#3『無智』

 新たな生を受けてからの6年間、私は平穏な生活を手に入れるために惜しみない努力を重ねてきた。

 それは知識と身体能力、そのあらゆる面においてだ。


 日本という国は確かに平和だが……幸福度と呼ばれる基準においては、むしろ世界のそれよりも下回っているらしい。

 つまり、この国では努力して掴み取らなければ……幸福は得られないということだ。


 私はまず知識を得ることを試みた。この6年間でこの日本で生きていく上での常識は一通り手に入れることが出来たが……流石にこの幼さで手に入れられる知識には、限度があった。

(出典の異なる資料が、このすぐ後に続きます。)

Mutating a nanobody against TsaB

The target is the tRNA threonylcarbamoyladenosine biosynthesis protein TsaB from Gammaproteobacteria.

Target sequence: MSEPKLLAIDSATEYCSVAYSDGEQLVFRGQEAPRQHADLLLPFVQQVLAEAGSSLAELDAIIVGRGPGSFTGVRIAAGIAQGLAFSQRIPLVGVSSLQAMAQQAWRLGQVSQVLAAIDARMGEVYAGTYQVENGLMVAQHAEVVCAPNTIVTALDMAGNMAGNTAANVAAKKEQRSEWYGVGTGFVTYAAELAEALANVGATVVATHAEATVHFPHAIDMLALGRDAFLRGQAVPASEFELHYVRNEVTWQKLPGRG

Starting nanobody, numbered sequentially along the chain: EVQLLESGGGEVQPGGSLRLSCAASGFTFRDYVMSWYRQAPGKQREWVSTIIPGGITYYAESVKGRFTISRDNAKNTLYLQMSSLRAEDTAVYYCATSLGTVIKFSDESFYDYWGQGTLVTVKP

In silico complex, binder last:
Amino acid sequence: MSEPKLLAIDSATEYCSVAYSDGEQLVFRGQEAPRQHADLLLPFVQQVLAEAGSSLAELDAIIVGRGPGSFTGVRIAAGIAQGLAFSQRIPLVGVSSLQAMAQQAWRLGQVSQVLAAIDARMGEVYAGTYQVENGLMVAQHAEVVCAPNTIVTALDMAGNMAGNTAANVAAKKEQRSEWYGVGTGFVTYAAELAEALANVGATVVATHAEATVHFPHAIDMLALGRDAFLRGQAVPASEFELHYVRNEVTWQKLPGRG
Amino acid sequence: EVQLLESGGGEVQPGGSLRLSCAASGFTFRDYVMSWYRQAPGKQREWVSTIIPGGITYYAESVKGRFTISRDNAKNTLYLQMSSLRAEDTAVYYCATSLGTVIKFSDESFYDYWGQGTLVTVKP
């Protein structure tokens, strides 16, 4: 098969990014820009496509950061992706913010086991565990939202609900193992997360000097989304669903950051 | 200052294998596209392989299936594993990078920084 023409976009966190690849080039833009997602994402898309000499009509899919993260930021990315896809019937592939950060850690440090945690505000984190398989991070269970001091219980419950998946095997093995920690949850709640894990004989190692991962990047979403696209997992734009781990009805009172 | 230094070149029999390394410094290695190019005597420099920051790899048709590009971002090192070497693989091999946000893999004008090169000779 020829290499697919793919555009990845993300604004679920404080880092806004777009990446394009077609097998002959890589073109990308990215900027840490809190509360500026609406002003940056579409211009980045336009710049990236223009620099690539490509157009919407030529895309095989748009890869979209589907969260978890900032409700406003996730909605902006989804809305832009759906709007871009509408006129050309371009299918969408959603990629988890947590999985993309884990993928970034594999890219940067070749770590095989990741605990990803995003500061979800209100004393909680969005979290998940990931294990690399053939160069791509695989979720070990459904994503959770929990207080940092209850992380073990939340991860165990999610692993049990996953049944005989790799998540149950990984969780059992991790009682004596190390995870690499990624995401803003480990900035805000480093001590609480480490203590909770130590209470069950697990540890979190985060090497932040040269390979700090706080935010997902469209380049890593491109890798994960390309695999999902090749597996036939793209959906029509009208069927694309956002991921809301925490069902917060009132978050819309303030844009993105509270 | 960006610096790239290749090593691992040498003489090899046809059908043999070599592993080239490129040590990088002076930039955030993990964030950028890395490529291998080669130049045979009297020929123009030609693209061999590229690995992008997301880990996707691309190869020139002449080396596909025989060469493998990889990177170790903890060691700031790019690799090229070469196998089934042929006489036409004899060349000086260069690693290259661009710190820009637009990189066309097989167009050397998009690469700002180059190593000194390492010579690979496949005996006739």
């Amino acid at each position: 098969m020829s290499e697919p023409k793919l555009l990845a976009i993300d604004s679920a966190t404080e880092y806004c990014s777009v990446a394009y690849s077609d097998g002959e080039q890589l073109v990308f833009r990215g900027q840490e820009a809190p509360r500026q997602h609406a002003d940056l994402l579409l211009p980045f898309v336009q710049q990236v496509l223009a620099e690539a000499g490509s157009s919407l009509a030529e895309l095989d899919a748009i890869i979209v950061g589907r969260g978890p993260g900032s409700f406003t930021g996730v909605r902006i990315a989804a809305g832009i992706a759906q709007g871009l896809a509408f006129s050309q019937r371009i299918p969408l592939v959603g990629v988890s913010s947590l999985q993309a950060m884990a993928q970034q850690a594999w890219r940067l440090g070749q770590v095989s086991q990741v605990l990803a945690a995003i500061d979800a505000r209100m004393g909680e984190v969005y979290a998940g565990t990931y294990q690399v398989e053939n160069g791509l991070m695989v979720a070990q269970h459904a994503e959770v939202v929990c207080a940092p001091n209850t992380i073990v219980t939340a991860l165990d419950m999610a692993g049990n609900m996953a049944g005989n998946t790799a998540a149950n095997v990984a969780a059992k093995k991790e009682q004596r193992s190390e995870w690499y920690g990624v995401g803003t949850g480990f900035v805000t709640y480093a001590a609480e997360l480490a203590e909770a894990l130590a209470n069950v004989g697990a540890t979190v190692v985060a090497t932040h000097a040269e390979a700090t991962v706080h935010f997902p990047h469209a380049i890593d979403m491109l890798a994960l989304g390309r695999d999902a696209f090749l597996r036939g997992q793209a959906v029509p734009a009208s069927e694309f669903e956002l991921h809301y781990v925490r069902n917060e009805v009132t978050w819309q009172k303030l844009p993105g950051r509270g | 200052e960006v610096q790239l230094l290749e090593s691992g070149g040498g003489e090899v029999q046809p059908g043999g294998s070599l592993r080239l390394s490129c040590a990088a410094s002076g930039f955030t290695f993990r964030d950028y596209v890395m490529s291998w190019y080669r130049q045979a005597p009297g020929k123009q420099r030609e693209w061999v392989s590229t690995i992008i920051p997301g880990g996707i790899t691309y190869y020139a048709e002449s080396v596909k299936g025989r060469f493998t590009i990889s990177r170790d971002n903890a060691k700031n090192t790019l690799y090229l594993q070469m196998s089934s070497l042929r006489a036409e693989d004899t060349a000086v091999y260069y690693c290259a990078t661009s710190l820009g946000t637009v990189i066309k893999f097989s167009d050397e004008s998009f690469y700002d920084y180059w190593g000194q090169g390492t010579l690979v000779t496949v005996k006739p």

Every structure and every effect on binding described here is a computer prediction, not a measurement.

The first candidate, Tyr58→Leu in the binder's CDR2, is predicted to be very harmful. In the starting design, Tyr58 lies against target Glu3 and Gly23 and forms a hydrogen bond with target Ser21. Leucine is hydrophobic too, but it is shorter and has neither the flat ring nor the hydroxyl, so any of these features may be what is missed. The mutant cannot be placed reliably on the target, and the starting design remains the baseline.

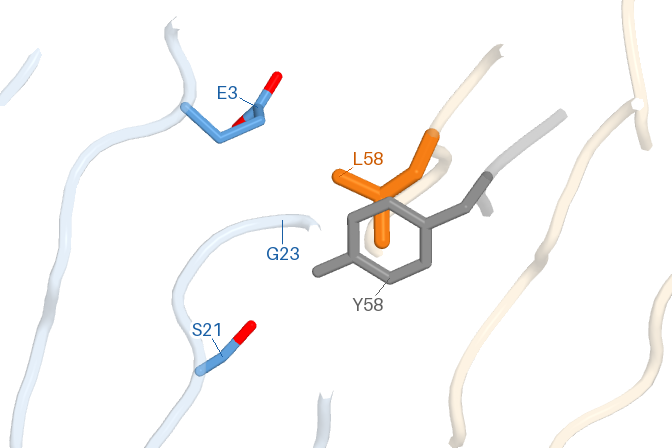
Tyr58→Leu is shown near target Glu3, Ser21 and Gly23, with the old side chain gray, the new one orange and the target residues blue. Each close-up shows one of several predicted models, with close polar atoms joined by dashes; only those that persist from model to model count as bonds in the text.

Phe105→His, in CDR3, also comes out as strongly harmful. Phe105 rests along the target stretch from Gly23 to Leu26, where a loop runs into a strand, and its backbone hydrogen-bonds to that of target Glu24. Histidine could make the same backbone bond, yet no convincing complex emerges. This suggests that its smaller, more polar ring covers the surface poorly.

 この歳で高等教育レベルの専門書を読み漁っていたら流石におかしな目で見られるし……何より難しすぎる本を読むと拒否反応が出て、強烈な眠気や倦怠感が襲ってくるのだ。

 おそらく、この幼い身体ゆえの制約だろう。


 まあ……2度目の人生はまだ始まったばかりだし、焦ることはないはずだ。

 そういう専門的な知識は、もう少し成長してから学べばいい。


 そんなふうに知識をかき集める傍ら――同時に私は体力づくりも試みていた。

 無論、まだ成長途中のこの身体に無理なトレーニングは禁物だが、基礎体力を付けておくに越したことはない。

 私は毎日朝のランニングを日課としていた。


 なんてことはない、屋敷とその周辺を軽く数周する程度のシロモノだが、こういうのは継続することに意味があるのだ。

 例によってリサがコッソリと付いてくるのだが、指摘したところで無駄なので、放っておくことにしていた。

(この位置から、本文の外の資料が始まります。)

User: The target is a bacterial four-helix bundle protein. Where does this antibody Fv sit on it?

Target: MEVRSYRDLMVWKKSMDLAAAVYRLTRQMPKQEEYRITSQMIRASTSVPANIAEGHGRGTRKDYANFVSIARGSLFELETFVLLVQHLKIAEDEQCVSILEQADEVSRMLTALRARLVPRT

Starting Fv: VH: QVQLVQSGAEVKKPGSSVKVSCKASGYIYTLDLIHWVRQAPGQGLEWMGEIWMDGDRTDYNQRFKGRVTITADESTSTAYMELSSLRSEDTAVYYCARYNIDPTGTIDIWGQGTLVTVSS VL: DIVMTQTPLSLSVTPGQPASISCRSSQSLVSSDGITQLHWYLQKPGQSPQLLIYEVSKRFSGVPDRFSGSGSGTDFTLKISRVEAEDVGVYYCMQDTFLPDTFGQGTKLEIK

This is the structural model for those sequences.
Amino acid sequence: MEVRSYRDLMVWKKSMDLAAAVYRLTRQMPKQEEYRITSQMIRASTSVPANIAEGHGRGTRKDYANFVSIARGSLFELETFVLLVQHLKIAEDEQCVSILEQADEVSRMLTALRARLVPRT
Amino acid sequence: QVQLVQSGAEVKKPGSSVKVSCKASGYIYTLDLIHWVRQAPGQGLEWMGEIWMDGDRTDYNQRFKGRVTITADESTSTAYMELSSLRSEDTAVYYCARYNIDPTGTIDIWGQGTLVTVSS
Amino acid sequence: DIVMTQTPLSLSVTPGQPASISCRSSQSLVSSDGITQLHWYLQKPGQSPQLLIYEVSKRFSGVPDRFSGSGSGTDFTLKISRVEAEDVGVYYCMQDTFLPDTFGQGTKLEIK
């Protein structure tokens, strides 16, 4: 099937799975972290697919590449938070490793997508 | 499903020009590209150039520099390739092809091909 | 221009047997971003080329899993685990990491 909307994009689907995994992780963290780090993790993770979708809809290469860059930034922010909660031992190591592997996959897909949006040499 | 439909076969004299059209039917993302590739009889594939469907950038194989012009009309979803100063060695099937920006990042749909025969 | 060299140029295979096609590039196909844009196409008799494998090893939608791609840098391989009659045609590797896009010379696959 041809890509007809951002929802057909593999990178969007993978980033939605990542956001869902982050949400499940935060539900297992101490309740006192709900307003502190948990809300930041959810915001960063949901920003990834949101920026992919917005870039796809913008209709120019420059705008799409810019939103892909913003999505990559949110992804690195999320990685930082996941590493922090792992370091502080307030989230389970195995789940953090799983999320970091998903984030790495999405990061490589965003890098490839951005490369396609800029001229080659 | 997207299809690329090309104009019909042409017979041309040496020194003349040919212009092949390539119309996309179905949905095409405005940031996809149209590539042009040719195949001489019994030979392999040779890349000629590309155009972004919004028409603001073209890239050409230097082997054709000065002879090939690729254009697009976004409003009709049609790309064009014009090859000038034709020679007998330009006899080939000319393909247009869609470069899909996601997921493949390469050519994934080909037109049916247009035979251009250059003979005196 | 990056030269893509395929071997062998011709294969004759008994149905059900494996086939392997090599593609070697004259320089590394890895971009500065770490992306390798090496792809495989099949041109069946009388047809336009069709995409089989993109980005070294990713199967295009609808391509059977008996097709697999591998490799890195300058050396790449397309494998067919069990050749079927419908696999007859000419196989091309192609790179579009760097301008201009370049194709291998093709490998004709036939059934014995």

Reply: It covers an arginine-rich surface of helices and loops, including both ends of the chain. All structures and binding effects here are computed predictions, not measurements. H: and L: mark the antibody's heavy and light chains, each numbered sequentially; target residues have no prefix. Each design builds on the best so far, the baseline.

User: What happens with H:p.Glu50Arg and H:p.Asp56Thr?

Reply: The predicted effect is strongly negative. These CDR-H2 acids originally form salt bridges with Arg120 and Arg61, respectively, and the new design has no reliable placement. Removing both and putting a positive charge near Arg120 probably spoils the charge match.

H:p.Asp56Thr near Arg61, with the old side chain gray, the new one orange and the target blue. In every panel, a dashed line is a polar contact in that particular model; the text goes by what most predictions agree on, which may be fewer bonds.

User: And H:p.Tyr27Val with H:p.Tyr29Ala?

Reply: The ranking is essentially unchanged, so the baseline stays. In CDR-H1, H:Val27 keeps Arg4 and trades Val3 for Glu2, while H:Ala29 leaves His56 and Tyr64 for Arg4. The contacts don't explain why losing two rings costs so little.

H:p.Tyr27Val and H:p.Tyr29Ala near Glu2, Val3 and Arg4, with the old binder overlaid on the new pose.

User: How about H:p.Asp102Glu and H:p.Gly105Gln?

 前世では必死に生きているうちに自然とついていた身体能力だが、平和なこの国ではそうはいかない。勿論前世ほど身体能力が必要になる場面は少ないだろうが……まだ人生は始まったばかりなのだ。何かあった時のために準備くらいはしておくべきだろう。


 平穏な生活を手に入れるために、ひたすら研鑽を重ねる毎日。

 そんな毎日を送っていたのだが……それが、世間一般的な子供のそれとかけ離れていることに気付かないほど、私は馬鹿ではなかった。


 私が最初にそれに気付いたのは、小学校へ入学したタイミングだった。

 私は両親の方針で、近所の公立小学校ではなく、私立小学校に通うことになった。

 いわゆるお受験校というやつだ。


 受験当日、お父様とお母様がやたらと緊張していたのでどれほどのものかと思ったが……蓋を開けてみれば大したことはなく、ただ簡単な質問をいくつかされただけだった。

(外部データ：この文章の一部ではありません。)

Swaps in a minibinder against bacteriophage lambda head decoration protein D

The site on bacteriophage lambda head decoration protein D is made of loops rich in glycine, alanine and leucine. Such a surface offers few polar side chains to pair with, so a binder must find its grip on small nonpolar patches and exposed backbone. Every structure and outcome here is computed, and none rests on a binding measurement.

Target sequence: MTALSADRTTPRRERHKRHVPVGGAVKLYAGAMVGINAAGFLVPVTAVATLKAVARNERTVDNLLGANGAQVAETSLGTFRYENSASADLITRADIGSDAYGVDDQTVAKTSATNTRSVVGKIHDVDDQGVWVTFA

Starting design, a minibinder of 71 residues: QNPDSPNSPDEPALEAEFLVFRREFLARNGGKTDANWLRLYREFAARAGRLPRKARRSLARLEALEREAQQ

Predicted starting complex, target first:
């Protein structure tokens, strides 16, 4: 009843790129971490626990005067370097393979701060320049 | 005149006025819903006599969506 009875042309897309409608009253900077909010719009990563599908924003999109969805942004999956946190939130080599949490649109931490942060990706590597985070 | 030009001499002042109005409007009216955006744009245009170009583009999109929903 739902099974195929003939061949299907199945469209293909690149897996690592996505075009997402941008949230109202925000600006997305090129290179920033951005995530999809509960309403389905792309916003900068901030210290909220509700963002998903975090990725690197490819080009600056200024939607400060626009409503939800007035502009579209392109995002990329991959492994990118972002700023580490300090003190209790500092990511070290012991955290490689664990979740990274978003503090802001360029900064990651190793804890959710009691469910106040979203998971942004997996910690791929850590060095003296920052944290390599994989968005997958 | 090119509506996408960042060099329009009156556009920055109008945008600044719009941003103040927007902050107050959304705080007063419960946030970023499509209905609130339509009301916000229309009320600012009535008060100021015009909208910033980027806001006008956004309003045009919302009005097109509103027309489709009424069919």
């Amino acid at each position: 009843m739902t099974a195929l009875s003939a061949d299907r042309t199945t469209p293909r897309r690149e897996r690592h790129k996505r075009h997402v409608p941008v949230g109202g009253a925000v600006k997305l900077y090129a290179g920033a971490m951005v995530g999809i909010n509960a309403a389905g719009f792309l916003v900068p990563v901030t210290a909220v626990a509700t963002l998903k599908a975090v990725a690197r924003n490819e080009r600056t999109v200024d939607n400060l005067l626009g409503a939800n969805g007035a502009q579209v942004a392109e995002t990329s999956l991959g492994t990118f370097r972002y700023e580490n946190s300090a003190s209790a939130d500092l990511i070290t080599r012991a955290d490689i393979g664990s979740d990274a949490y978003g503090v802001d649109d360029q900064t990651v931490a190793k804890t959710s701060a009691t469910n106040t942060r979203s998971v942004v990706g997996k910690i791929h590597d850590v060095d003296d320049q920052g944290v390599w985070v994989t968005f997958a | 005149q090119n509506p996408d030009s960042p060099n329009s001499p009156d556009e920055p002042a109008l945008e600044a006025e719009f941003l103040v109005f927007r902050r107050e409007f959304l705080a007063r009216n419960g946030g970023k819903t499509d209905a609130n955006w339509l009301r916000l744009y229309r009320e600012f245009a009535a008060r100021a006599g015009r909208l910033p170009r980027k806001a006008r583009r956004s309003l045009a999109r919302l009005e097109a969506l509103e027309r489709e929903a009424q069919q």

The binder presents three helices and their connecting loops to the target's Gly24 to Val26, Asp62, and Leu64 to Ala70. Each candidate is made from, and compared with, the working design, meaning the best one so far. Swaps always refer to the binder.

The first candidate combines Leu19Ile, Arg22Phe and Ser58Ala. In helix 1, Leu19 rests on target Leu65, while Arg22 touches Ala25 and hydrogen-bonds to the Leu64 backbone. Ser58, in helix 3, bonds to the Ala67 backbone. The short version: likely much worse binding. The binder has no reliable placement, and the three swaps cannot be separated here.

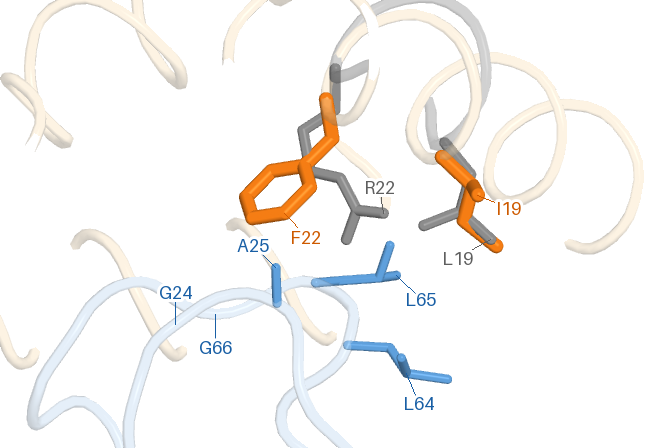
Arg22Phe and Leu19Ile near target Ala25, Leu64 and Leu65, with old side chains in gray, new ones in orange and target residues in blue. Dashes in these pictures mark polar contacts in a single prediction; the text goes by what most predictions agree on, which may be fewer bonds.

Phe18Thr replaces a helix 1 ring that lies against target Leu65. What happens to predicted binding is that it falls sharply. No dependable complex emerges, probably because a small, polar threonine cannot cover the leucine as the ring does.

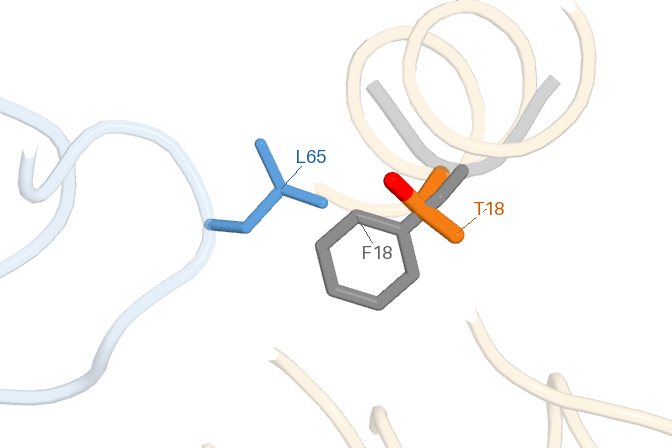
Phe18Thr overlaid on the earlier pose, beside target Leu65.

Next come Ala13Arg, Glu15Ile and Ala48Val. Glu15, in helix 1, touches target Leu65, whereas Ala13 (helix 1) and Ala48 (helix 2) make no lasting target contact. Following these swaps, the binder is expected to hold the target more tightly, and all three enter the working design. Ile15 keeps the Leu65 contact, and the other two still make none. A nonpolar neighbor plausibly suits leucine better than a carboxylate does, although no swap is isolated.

 まあ、本来の受験対象が未就学児なのだから、当然といえばそうなのだが……まともに答えるのも馬鹿らしいものだったのは、言うまでもない。


 私は当然その試験をパスし、星琳せいりん学園の初等部へと入学した。

 ところが、私の苦労はそこから始まった。

 

 これまで毎日の大半を読書とトレーニングに費やしていた私は、世間の流行に疎かったのだ。

 それが、子供たちのあいだで流行っているもの、となれば尚更だ。

 そして当然、そんな私は周囲から明らかに浮いていた。

 まあ、自分から歩み寄ろうとしなかった私自身にも問題があったと言われると、否定はできないが。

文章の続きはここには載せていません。